### WHAT TO PRODUCE
Report every line of the records below that contains the word "first".

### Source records
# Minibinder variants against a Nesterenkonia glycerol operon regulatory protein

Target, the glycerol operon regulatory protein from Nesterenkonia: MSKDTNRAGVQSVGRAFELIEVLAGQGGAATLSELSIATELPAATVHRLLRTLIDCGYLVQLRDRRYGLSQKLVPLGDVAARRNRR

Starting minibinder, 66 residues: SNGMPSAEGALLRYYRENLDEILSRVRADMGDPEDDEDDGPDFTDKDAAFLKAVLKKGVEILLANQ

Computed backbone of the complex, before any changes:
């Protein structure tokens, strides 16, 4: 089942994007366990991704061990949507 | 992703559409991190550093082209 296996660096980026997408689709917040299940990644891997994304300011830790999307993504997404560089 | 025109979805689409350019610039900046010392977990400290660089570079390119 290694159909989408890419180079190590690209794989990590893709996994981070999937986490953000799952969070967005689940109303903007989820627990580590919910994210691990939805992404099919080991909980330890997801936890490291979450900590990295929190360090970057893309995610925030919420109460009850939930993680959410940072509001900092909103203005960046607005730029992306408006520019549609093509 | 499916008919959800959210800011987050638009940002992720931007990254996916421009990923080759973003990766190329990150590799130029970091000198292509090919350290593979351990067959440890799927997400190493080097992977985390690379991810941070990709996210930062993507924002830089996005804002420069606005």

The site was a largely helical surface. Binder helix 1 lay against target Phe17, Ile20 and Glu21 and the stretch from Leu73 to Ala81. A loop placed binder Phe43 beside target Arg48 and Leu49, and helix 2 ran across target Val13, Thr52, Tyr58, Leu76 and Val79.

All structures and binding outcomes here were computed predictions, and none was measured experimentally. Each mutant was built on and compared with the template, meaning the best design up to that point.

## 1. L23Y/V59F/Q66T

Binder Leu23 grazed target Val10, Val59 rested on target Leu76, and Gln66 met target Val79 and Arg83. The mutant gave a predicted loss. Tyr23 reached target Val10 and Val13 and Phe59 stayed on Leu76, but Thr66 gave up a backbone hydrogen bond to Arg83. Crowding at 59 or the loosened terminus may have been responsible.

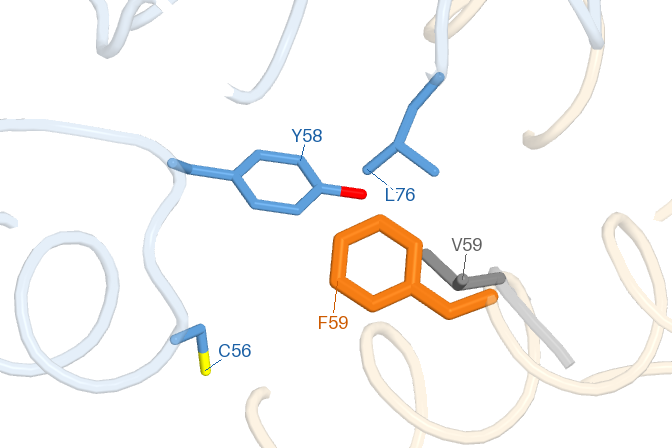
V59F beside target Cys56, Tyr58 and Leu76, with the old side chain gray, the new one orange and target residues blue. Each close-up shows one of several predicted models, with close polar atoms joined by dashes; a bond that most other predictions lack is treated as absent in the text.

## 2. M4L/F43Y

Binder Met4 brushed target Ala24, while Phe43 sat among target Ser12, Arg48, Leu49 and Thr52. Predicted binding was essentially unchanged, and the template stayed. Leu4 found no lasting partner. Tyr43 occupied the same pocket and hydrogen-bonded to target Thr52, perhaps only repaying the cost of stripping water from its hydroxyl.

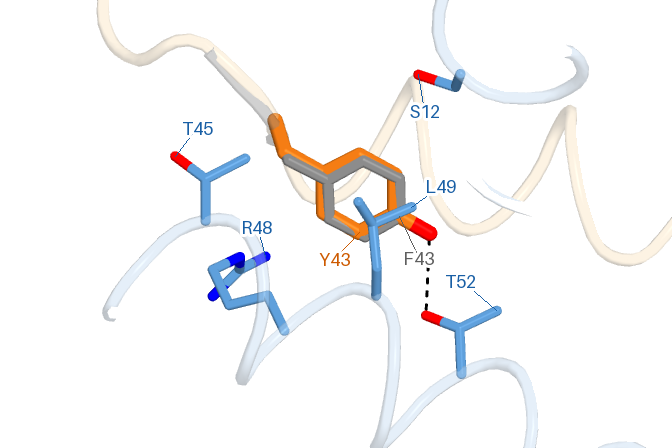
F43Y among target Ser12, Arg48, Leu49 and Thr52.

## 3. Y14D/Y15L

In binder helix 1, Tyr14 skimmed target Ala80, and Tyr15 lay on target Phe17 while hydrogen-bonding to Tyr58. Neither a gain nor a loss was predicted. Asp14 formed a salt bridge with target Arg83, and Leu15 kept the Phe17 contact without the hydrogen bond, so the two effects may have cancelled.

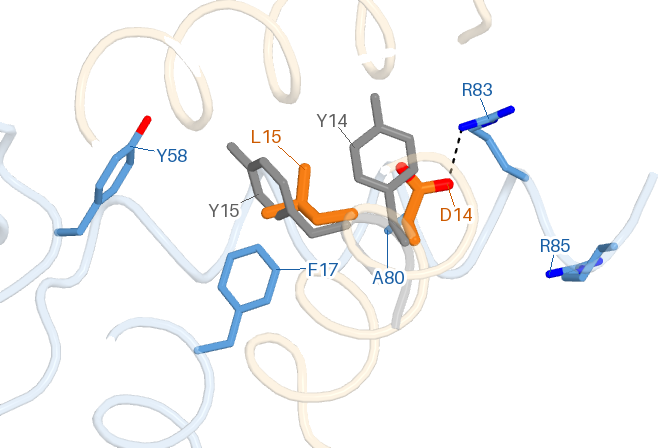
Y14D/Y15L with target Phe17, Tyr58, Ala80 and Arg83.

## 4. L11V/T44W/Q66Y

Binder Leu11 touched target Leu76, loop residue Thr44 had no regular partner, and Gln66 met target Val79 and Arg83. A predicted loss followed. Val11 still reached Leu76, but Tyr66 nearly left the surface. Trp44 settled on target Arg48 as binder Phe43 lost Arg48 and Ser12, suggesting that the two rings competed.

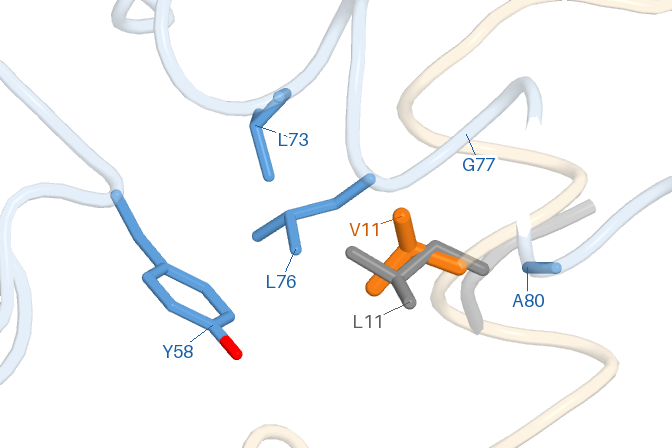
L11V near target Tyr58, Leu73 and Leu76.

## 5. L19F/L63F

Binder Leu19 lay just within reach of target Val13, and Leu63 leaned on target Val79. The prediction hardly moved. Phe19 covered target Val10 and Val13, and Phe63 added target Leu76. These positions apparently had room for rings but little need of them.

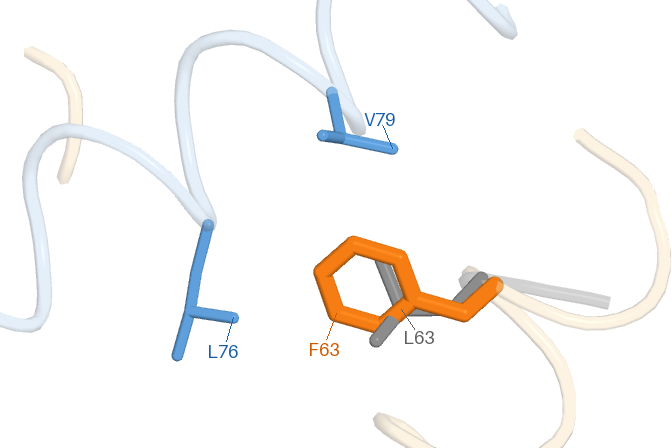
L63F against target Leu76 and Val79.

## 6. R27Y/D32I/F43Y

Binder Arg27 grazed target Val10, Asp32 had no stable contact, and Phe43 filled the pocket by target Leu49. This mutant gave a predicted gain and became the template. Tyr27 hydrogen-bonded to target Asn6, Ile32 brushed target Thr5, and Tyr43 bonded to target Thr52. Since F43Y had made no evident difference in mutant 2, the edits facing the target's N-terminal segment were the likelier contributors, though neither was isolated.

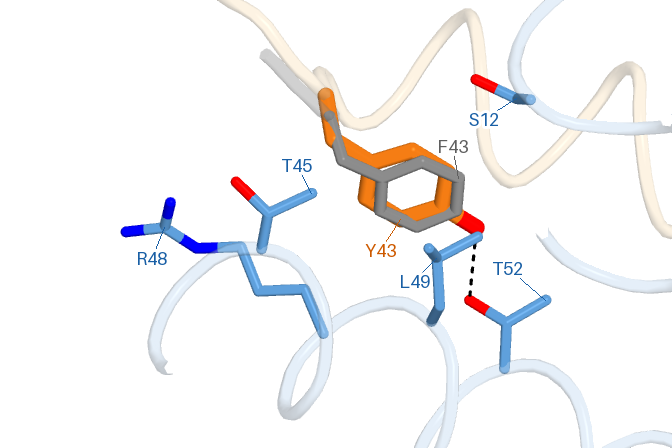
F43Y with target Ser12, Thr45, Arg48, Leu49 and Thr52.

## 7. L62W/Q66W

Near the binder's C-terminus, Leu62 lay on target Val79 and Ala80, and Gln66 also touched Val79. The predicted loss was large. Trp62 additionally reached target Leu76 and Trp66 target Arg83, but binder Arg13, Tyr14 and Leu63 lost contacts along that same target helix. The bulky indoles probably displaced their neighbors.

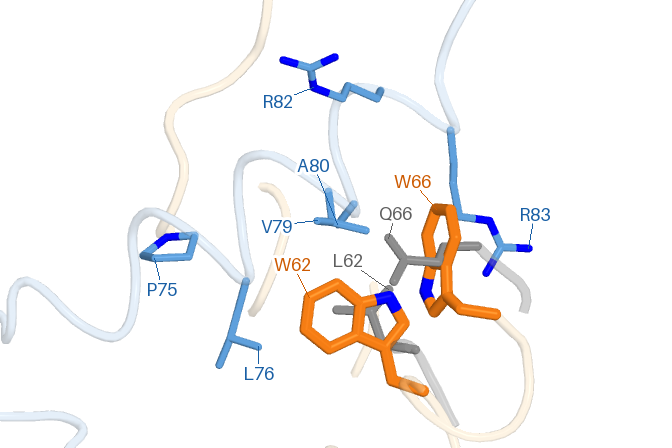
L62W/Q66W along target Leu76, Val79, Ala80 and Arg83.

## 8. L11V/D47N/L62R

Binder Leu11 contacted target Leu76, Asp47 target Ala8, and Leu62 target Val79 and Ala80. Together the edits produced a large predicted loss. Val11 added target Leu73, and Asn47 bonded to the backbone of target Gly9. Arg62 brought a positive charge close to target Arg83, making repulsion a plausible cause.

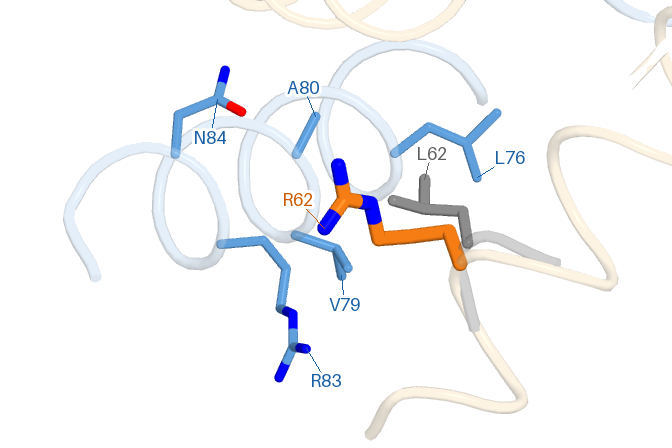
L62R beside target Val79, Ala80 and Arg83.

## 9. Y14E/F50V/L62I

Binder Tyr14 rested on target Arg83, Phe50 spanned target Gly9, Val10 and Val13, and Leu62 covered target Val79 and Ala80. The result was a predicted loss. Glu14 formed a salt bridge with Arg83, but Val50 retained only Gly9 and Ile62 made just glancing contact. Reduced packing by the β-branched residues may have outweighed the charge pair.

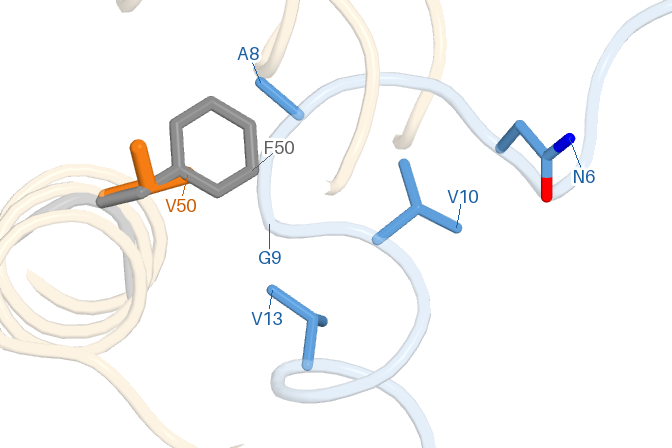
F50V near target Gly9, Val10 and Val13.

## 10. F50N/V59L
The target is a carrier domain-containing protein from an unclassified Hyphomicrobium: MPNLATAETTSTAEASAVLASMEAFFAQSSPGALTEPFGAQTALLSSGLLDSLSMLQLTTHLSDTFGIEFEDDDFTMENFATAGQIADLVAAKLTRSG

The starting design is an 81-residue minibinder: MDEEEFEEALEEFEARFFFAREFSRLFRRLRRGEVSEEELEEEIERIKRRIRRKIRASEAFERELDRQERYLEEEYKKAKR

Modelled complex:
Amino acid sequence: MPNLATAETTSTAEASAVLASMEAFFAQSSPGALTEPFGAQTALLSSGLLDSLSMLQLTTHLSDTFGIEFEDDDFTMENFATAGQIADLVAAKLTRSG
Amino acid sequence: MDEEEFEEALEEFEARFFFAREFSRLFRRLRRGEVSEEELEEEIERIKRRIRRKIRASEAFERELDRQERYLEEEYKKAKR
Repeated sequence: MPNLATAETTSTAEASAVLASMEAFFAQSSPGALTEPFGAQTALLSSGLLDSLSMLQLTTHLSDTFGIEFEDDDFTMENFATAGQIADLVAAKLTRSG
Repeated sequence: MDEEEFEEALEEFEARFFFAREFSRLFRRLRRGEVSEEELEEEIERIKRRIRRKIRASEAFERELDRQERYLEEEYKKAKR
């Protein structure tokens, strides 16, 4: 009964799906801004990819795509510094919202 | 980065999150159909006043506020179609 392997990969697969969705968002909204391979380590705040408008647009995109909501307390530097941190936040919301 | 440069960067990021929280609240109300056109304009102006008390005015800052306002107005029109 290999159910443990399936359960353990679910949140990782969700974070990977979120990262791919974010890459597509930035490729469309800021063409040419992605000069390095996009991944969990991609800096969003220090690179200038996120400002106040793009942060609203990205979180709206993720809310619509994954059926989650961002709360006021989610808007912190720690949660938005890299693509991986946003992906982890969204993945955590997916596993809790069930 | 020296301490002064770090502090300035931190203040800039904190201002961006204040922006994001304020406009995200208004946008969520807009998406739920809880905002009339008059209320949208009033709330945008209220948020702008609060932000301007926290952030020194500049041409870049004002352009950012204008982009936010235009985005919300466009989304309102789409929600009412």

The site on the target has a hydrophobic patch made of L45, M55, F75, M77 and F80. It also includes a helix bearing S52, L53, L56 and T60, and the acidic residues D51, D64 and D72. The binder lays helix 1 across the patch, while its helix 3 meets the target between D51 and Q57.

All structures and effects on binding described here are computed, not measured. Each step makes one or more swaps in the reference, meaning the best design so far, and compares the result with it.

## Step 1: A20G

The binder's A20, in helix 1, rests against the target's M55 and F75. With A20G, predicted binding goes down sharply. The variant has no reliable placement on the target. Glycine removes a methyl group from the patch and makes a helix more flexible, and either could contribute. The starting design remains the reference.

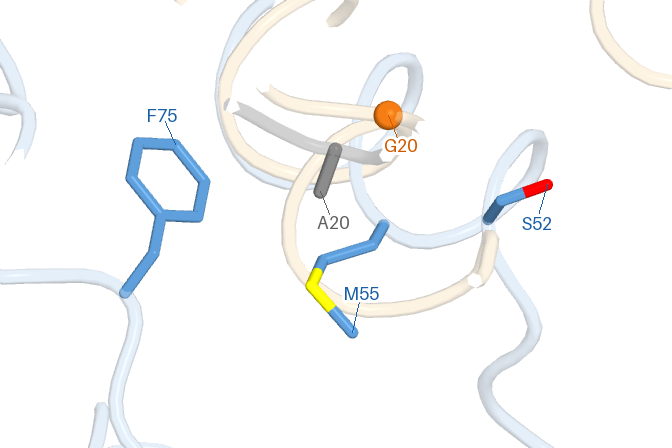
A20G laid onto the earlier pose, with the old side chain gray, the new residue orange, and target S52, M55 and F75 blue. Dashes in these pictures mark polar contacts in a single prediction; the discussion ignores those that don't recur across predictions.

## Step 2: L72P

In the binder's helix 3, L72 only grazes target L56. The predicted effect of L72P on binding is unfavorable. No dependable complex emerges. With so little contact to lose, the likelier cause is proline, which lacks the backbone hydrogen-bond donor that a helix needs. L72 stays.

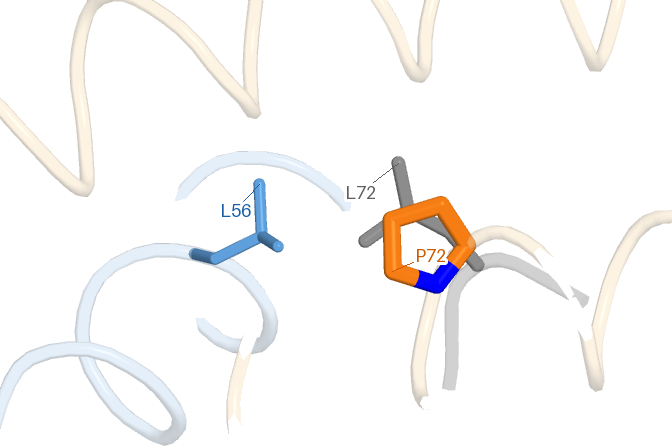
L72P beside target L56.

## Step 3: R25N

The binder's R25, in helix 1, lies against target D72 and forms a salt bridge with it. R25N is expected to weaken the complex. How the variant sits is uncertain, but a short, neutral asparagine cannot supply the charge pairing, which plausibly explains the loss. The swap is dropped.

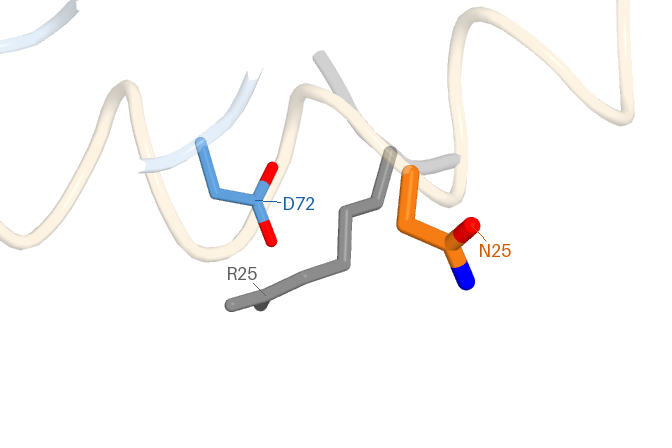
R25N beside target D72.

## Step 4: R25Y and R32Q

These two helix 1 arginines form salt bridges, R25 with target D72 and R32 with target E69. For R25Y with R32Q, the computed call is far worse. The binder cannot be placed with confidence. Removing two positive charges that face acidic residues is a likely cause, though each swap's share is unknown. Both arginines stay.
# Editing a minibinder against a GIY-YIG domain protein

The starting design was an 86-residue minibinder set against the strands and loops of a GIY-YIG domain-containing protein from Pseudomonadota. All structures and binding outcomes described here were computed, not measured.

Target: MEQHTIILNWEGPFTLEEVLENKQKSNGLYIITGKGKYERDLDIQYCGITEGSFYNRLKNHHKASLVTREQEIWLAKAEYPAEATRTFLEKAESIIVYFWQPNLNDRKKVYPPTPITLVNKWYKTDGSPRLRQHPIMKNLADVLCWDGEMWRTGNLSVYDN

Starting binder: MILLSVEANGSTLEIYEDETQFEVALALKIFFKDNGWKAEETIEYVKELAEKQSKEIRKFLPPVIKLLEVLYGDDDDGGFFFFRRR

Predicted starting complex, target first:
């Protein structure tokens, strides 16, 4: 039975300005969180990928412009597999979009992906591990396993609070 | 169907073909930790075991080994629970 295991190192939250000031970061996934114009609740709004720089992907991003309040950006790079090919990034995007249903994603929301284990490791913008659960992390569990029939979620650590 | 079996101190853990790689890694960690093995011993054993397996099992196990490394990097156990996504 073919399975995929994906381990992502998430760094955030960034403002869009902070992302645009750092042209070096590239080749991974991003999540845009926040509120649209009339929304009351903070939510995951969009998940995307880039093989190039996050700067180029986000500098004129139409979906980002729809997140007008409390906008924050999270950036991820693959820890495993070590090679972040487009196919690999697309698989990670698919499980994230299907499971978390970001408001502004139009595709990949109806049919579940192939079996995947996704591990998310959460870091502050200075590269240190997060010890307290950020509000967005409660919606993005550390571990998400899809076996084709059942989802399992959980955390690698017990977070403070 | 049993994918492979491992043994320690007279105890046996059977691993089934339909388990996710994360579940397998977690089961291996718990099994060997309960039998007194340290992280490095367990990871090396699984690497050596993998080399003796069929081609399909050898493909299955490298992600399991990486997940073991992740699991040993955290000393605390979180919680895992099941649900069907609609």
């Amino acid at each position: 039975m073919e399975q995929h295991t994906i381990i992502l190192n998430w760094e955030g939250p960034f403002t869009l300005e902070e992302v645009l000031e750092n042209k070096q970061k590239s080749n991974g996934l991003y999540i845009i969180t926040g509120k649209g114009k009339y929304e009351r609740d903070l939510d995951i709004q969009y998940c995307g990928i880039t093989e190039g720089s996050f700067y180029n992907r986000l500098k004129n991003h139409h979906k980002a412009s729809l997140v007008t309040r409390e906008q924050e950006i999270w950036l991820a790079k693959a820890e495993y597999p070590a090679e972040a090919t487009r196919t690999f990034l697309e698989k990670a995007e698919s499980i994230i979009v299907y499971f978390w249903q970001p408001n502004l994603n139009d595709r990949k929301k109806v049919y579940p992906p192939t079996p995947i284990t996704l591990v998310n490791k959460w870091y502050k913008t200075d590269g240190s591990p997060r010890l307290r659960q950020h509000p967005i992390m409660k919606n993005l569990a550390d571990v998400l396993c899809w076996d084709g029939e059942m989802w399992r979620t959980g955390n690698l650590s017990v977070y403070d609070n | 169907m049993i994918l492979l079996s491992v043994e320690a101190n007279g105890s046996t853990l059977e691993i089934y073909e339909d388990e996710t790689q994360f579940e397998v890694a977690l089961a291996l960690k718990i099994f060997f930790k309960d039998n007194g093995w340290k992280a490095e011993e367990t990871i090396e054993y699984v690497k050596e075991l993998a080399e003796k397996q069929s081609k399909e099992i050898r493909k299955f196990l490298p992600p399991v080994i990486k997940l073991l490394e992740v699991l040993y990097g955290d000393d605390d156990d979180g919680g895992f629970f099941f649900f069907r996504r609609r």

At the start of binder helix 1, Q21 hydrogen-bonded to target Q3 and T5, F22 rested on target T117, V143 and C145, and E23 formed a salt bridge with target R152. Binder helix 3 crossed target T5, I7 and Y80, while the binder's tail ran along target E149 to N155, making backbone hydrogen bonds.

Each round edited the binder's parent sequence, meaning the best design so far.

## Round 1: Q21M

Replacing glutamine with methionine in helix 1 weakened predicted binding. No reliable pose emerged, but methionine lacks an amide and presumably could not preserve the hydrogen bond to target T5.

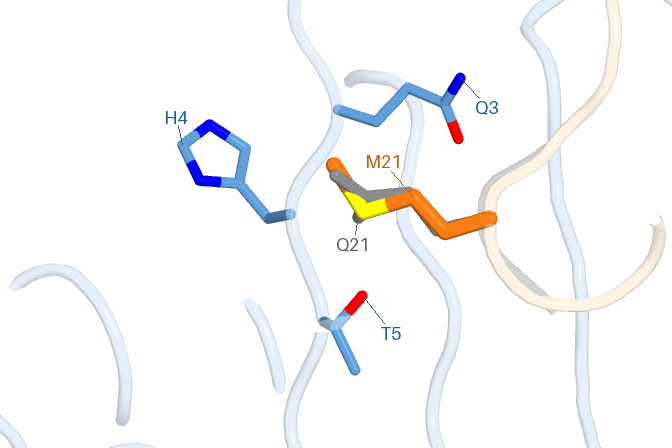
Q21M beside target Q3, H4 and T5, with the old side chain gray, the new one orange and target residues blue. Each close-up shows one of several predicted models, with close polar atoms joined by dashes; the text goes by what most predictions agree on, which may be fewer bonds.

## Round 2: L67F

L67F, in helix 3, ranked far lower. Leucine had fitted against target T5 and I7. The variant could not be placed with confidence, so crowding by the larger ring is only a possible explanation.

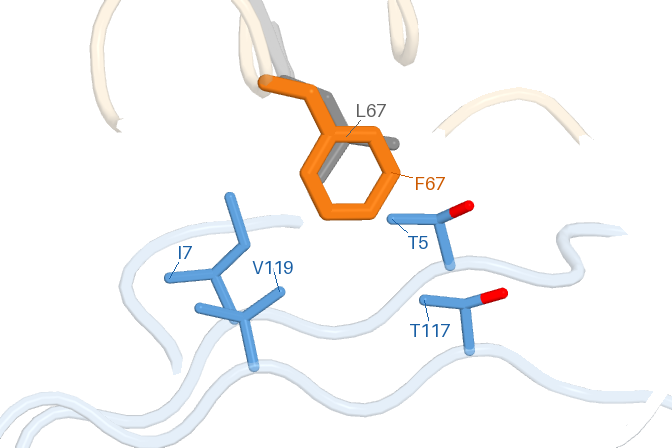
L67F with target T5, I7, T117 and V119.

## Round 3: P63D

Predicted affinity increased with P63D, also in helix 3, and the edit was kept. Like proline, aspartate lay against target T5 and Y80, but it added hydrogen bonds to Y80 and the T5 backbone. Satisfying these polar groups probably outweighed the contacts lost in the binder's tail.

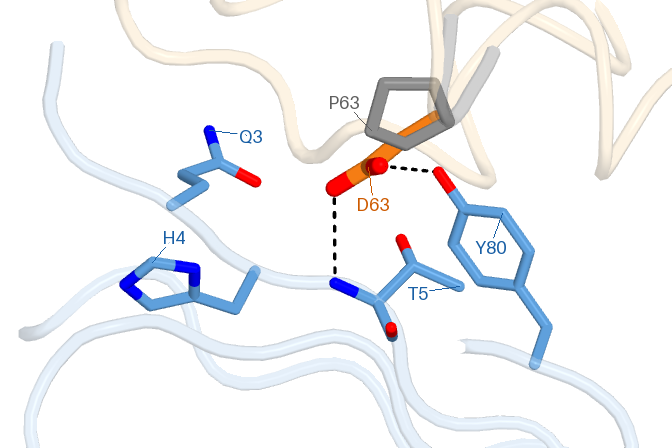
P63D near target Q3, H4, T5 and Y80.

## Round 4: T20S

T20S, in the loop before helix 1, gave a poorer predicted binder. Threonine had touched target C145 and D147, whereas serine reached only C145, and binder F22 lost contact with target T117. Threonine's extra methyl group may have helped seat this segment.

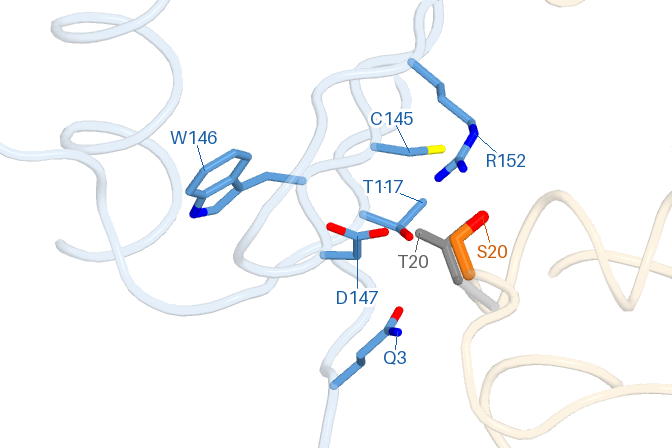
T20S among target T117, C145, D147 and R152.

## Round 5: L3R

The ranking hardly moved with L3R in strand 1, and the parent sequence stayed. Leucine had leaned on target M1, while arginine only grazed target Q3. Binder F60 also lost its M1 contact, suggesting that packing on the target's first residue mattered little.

### RESPONSE TO THIS EXERCISE
Predicted starting complex, target first:
The ranking hardly moved with L3R in strand 1, and the parent sequence stayed. Leucine had leaned on target M1, while arginine only grazed target Q3. Binder F60 also lost its M1 contact, suggesting that packing on the target's first residue mattered little.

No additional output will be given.